Output : objh.vari : 1245020823

My question is constraint did not failed, but value did not generated as per constraint. Why?
The reason I find out is, this happened as constraint are declarative. But I did not understood the reason. Can anyone explain?

 

[TrickyDicky]

I dont think 0 < vari < 100 is valid syntax

try:

constraint range { vari > 0;
                   vari < 100; }

 

[jdshah]

I dont think 0 < vari < 100 is valid syntax

try:

constraint range { vari > 0;
                   vari < 100; }

Yeah that will work. But I want to know why this is not working

 

[dave_59]

It is valid syntax, but your constraint expression is evaluated like any other expression, with left to right association: ( ( 0 < vari ) < 100 ). Since the result of ( 0 < vari ) can only be 0 or 1 for any value of vari, your constraint expression is satisfied for any value of vari. Some tools have verbose solve modes that would show you this.

For ranges or set of values, I recommend using the inside operator (LRM section 18.5.3 Set membership ) instead:

constraint range { vari inside {[1:99];}

 

[jdshah]

It is valid syntax, but your constraint expression is evaluated like any other expression, with left to right association: ( ( 0 < vari ) < 100 ). Since the result of ( 0 < vari ) can only be 0 or 1 for any value of vari, your constraint expression is satisfied for any value of vari. Some tools have verbose solve modes that would show you this.

For ranges or set of values, I recommend using the inside operator (LRM section 18.5.3 Set membership ) instead:

constraint range { vari inside {[1:99];}

Thanks Dave for explanation.
Why constraint is evaluated like this. Is it because it is declarative?

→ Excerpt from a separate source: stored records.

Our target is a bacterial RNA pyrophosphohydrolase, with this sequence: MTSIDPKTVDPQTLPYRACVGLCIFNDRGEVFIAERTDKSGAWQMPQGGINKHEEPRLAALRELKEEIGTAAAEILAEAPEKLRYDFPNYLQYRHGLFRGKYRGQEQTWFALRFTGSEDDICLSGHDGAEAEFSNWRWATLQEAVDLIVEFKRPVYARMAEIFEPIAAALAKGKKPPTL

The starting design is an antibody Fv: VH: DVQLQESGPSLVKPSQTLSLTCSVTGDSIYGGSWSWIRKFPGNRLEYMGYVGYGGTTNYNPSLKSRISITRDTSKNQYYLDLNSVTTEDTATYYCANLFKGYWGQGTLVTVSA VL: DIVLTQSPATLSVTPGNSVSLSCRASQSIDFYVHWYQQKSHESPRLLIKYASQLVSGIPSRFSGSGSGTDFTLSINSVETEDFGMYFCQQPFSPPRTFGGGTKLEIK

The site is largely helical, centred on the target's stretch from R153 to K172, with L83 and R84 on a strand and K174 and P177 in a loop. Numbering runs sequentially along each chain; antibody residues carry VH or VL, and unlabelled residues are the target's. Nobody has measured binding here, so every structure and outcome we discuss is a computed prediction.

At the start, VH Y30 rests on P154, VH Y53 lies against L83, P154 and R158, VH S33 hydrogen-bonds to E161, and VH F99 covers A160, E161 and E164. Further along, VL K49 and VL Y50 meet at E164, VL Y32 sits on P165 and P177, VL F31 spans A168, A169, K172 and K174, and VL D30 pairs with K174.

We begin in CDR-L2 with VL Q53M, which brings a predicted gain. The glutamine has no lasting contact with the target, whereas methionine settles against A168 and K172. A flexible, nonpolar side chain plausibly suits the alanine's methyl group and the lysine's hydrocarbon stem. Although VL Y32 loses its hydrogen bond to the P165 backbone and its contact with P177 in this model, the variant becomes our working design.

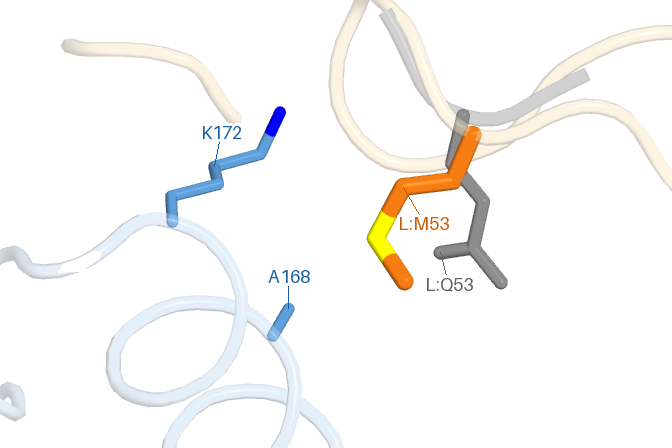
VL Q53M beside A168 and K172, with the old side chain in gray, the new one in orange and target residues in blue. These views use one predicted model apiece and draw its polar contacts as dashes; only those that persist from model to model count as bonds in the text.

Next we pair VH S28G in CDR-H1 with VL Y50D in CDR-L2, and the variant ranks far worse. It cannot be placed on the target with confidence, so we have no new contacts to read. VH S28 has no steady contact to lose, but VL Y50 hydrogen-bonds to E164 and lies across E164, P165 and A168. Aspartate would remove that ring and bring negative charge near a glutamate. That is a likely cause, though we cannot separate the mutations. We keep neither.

Is there any connection with that?

 

[dave_59]

There is no connection with whether the constraints are declarative or not. You wrote a expression that always evaluates to true (1'b1). Consider a plain-old Verilog example that does the same thing without any constraint solver.

module test;
  integer vari;
  `define RANGE  (0< vari < 100 )
  initial begin
      vari = $random;
      while ( ! `RANGE )
             vari = $random; // never executes 
      $display(" Randomization is done ");
      $display("vari : %d ", vari );
  end
endmodule

The while loop never executes its body because the while expression is always false, because `RANGE is always true. The value of vari is irrelevant to the expression. If you change RANGE to ((vari > 0) && (vari < 100)), then you will eventually get a value that satisfies the constraint.

But there are a number of problems with this procedural method of generating a random number. Assuming you wrote a meaningful constraint, there is no guarantee that $random will ever generate a value that satisfies the constraint. Or it could take a very long time before generating that value. And if you wrote a constraint that had no possible solutions, there would be no way to know that unless you exhaustively tried every value. Add to this a number of random variables with interdependent constraints and the problem becomes insurmountably.

That's where the declarative nature of the constraint solver comes in to play. It analyzes all the constraints together and comes up with an algorithm to generate values for all the random variables in what seems like a single step. Unfortunately, this makes it difficult to debug because you can't see all the intermediate constraint expression results.

But conceptually, you can sill think of the constraint solver as exhaustively trying every possible combination random values, then building a solution set of values that satisfies the constraints. When you call randomize() it just picks one of those randomly from the set.